* _PROBLEM DETAILS_
Word for word, copy out the entries below, but not the pictures in them.

* _INPUT_
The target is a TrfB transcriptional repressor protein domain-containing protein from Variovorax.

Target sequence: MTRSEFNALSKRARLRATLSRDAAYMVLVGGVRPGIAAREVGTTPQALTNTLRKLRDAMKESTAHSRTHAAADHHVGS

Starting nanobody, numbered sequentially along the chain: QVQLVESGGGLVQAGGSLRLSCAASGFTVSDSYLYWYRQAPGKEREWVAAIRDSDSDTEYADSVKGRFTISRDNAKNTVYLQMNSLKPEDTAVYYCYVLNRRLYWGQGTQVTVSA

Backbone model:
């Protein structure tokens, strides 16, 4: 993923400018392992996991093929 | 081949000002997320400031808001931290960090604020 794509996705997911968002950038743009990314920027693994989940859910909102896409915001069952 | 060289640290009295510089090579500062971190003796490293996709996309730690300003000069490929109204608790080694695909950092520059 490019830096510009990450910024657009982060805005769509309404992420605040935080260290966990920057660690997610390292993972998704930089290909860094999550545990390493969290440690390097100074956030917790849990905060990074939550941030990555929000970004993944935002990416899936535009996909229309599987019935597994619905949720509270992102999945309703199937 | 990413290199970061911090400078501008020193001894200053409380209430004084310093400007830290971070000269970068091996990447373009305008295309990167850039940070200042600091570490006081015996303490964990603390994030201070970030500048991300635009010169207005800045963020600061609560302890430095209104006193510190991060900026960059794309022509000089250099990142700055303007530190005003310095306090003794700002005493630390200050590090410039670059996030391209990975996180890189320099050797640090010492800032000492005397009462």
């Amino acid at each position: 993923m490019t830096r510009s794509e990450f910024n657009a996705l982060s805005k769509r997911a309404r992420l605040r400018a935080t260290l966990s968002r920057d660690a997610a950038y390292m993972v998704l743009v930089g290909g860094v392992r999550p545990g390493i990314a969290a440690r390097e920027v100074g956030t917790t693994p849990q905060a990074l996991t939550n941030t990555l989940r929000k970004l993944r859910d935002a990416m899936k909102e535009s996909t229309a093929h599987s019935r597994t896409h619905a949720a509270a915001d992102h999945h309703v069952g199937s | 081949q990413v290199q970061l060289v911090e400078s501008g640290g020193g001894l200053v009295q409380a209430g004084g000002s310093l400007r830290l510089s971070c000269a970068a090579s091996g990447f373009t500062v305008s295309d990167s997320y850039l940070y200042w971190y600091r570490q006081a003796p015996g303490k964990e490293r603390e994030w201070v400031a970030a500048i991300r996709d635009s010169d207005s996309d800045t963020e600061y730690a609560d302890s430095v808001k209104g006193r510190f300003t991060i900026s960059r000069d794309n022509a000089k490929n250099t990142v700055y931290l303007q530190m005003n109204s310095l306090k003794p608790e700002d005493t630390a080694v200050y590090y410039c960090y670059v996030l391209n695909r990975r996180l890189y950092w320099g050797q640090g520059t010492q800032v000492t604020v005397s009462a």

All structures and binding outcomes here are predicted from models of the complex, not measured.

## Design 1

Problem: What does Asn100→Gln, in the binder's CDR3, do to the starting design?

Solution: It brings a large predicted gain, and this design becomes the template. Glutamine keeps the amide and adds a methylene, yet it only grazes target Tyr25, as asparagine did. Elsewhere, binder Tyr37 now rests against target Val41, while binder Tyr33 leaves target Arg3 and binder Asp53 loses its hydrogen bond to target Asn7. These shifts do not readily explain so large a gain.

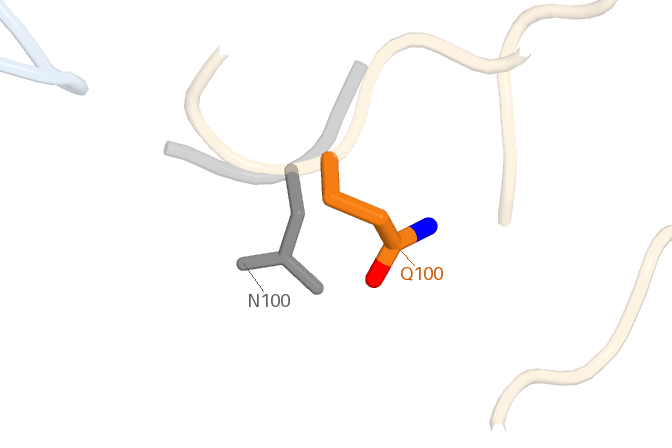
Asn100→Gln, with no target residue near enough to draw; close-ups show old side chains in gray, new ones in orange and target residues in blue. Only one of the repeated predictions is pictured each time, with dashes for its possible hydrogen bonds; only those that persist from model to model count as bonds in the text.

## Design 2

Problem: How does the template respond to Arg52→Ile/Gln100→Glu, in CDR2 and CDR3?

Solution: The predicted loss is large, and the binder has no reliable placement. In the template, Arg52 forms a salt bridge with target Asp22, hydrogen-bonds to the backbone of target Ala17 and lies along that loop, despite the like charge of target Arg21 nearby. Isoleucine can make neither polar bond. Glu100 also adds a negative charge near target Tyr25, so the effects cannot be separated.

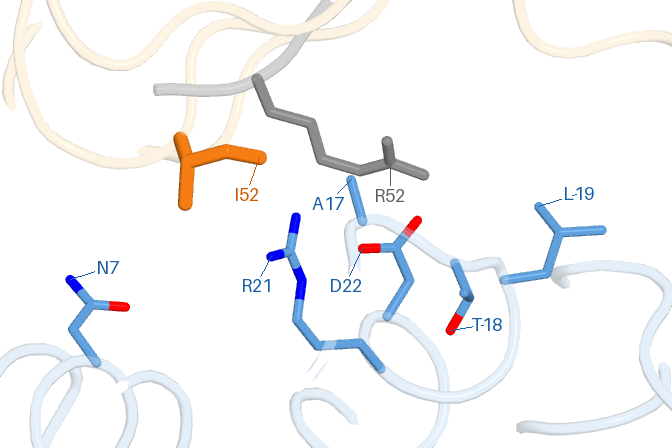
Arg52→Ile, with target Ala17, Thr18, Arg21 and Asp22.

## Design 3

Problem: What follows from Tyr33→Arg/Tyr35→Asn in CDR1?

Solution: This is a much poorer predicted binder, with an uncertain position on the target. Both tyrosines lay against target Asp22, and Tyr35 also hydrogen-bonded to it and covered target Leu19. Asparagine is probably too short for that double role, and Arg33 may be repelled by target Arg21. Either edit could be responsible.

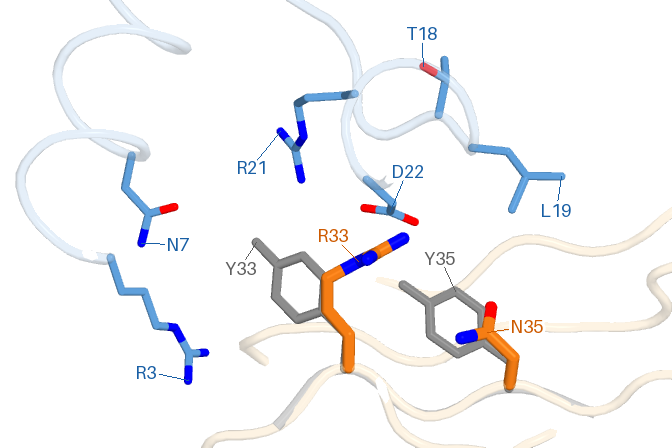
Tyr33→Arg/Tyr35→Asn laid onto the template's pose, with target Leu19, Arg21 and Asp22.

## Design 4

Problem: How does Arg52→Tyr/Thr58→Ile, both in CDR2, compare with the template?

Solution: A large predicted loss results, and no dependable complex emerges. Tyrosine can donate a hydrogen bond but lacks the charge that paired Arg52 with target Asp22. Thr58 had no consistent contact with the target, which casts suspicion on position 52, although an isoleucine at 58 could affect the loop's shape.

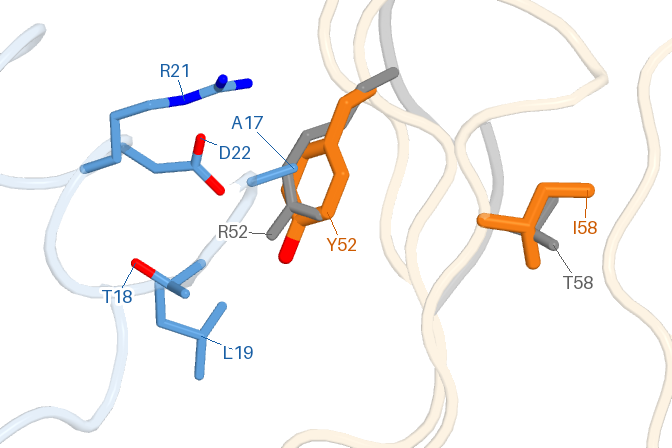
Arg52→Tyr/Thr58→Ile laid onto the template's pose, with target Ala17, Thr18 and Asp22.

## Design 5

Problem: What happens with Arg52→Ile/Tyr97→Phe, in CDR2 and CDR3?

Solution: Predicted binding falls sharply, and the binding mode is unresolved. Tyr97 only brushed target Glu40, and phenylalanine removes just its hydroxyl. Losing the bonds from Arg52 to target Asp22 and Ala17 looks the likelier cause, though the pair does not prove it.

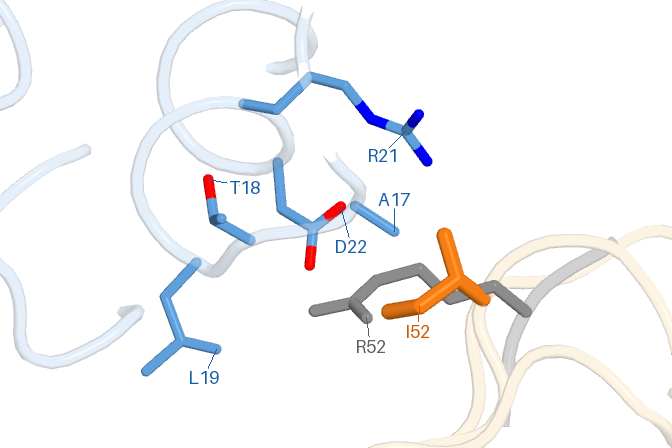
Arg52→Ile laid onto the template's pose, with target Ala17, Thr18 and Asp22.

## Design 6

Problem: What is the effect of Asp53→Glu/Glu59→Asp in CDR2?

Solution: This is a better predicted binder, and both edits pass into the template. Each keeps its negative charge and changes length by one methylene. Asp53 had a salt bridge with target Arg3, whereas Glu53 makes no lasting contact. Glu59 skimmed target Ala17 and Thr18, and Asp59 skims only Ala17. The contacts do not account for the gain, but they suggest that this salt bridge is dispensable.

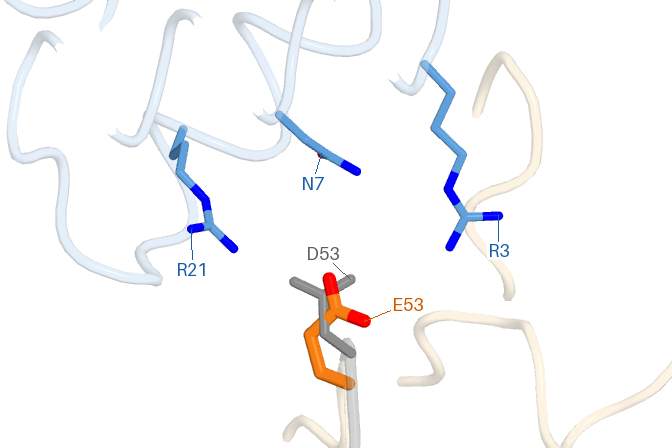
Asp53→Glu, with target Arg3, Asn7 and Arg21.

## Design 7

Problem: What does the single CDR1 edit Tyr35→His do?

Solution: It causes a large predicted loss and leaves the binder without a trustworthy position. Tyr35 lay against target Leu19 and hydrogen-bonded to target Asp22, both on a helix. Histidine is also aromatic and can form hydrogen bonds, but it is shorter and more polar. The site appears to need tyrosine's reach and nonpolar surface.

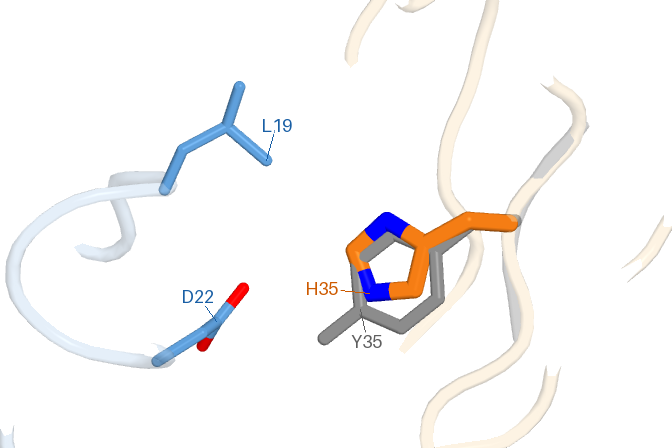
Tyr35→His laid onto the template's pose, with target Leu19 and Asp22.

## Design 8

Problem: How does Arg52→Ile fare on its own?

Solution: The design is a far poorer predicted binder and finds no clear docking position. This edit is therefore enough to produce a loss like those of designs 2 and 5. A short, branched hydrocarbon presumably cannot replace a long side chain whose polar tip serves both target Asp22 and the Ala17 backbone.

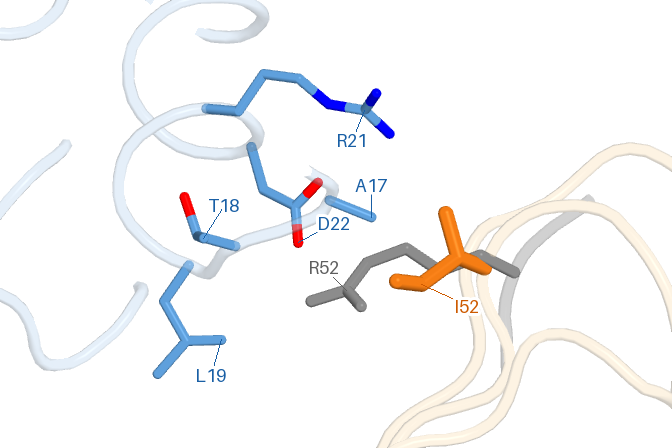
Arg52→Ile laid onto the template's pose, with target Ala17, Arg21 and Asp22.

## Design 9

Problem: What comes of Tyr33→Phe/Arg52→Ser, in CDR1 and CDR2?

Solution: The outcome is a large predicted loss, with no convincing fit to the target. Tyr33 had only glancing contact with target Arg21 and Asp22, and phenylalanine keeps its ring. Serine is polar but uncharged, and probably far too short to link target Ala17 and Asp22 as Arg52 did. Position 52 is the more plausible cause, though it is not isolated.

* _WRITTEN ANSWER_
The target is a TrfB transcriptional repressor protein domain-containing protein from Variovorax.

Target sequence: MTRSEFNALSKRARLRATLSRDAAYMVLVGGVRPGIAAREVGTTPQALTNTLRKLRDAMKESTAHSRTHAAADHHVGS

Starting nanobody, numbered sequentially along the chain: QVQLVESGGGLVQAGGSLRLSCAASGFTVSDSYLYWYRQAPGKEREWVAAIRDSDSDTEYADSVKGRFTISRDNAKNTVYLQMNSLKPEDTAVYYCYVLNRRLYWGQGTQVTVSA

Backbone model:
């Protein structure tokens, strides 16, 4: 993923400018392992996991093929 | 081949000002997320400031808001931290960090604020 794509996705997911968002950038743009990314920027693994989940859910909102896409915001069952 | 060289640290009295510089090579500062971190003796490293996709996309730690300003000069490929109204608790080694695909950092520059 490019830096510009990450910024657009982060805005769509309404992420605040935080260290966990920057660690997610390292993972998704930089290909860094999550545990390493969290440690390097100074956030917790849990905060990074939550941030990555929000970004993944935002990416899936535009996909229309599987019935597994619905949720509270992102999945309703199937 | 990413290199970061911090400078501008020193001894200053409380209430004084310093400007830290971070000269970068091996990447373009305008295309990167850039940070200042600091570490006081015996303490964990603390994030201070970030500048991300635009010169207005800045963020600061609560302890430095209104006193510190991060900026960059794309022509000089250099990142700055303007530190005003310095306090003794700002005493630390200050590090410039670059996030391209990975996180890189320099050797640090010492800032000492005397009462």
């Amino acid at each position: 993923m490019t830096r510009s794509e990450f910024n657009a996705l982060s805005k769509r997911a309404r992420l605040r400018a935080t260290l966990s968002r920057d660690a997610a950038y390292m993972v998704l743009v930089g290909g860094v392992r999550p545990g390493i990314a969290a440690r390097e920027v100074g956030t917790t693994p849990q905060a990074l996991t939550n941030t990555l989940r929000k970004l993944r859910d935002a990416m899936k909102e535009s996909t229309a093929h599987s019935r597994t896409h619905a949720a509270a915001d992102h999945h309703v069952g199937s | 081949q990413v290199q970061l060289v911090e400078s501008g640290g020193g001894l200053v009295q409380a209430g004084g000002s310093l400007r830290l510089s971070c000269a970068a090579s091996g990447f373009t500062v305008s295309d990167s997320y850039l940070y200042w971190y600091r570490q006081a003796p015996g303490k964990e490293r603390e994030w201070v400031a970030a500048i991300r996709d635009s010169d207005s996309d800045t963020e600061y730690a609560d302890s430095v808001k209104g006193r510190f300003t991060i900026s960059r000069d794309n022509a000089k490929n250099t990142v700055y931290l303007q530190m005003n109204s310095l306090k003794p608790e700002d005493t630390a080694v200050y590090y410039c960090y670059v996030l391209n695909r990975r996180l890189y950092w320099g050797q640090g520059t010492q800032v000492t604020v005397s009462a």

All structures and binding outcomes here are predicted from models of the complex, not measured.

## Design 1

Problem: What does Asn100→Gln, in the binder's CDR3, do to the starting design?

Solution: It brings a large predicted gain, and this design becomes the template. Glutamine keeps the amide and adds a methylene, yet it only grazes target Tyr25, as asparagine did. Elsewhere, binder Tyr37 now rests against target Val41, while binder Tyr33 leaves target Arg3 and binder Asp53 loses its hydrogen bond to target Asn7. These shifts do not readily explain so large a gain.

Asn100→Gln, with no target residue near enough to draw; close-ups show old side chains in gray, new ones in orange and target residues in blue. Only one of the repeated predictions is pictured each time, with dashes for its possible hydrogen bonds; only those that persist from model to model count as bonds in the text.

## Design 2

Problem: How does the template respond to Arg52→Ile/Gln100→Glu, in CDR2 and CDR3?

Solution: The predicted loss is large, and the binder has no reliable placement. In the template, Arg52 forms a salt bridge with target Asp22, hydrogen-bonds to the backbone of target Ala17 and lies along that loop, despite the like charge of target Arg21 nearby. Isoleucine can make neither polar bond. Glu100 also adds a negative charge near target Tyr25, so the effects cannot be separated.

Arg52→Ile, with target Ala17, Thr18, Arg21 and Asp22.

## Design 3

Problem: What follows from Tyr33→Arg/Tyr35→Asn in CDR1?

Solution: This is a much poorer predicted binder, with an uncertain position on the target. Both tyrosines lay against target Asp22, and Tyr35 also hydrogen-bonded to it and covered target Leu19. Asparagine is probably too short for that double role, and Arg33 may be repelled by target Arg21. Either edit could be responsible.

Tyr33→Arg/Tyr35→Asn laid onto the template's pose, with target Leu19, Arg21 and Asp22.

## Design 4

Problem: How does Arg52→Tyr/Thr58→Ile, both in CDR2, compare with the template?

Solution: A large predicted loss results, and no dependable complex emerges. Tyrosine can donate a hydrogen bond but lacks the charge that paired Arg52 with target Asp22. Thr58 had no consistent contact with the target, which casts suspicion on position 52, although an isoleucine at 58 could affect the loop's shape.

Arg52→Tyr/Thr58→Ile laid onto the template's pose, with target Ala17, Thr18 and Asp22.

## Design 5

Problem: What happens with Arg52→Ile/Tyr97→Phe, in CDR2 and CDR3?

Solution: Predicted binding falls sharply, and the binding mode is unresolved. Tyr97 only brushed target Glu40, and phenylalanine removes just its hydroxyl. Losing the bonds from Arg52 to target Asp22 and Ala17 looks the likelier cause, though the pair does not prove it.

Arg52→Ile laid onto the template's pose, with target Ala17, Thr18 and Asp22.

## Design 6

Problem: What is the effect of Asp53→Glu/Glu59→Asp in CDR2?

Solution: This is a better predicted binder, and both edits pass into the template. Each keeps its negative charge and changes length by one methylene. Asp53 had a salt bridge with target Arg3, whereas Glu53 makes no lasting contact. Glu59 skimmed target Ala17 and Thr18, and Asp59 skims only Ala17. The contacts do not account for the gain, but they suggest that this salt bridge is dispensable.

Asp53→Glu, with target Arg3, Asn7 and Arg21.

## Design 7

Problem: What does the single CDR1 edit Tyr35→His do?

Solution: It causes a large predicted loss and leaves the binder without a trustworthy position. Tyr35 lay against target Leu19 and hydrogen-bonded to target Asp22, both on a helix. Histidine is also aromatic and can form hydrogen bonds, but it is shorter and more polar. The site appears to need tyrosine's reach and nonpolar surface.

Tyr35→His laid onto the template's pose, with target Leu19 and Asp22.

## Design 8

Problem: How does Arg52→Ile fare on its own?

Solution: The design is a far poorer predicted binder and finds no clear docking position. This edit is therefore enough to produce a loss like those of designs 2 and 5. A short, branched hydrocarbon presumably cannot replace a long side chain whose polar tip serves both target Asp22 and the Ala17 backbone.

Arg52→Ile laid onto the template's pose, with target Ala17, Arg21 and Asp22.

## Design 9

Problem: What comes of Tyr33→Phe/Arg52→Ser, in CDR1 and CDR2?

Solution: The outcome is a large predicted loss, with no convincing fit to the target. Tyr33 had only glancing contact with target Arg21 and Asp22, and phenylalanine keeps its ring. Serine is polar but uncharged, and probably far too short to link target Ala17 and Asp22 as Arg52 did. Position 52 is the more plausible cause, though it is not isolated.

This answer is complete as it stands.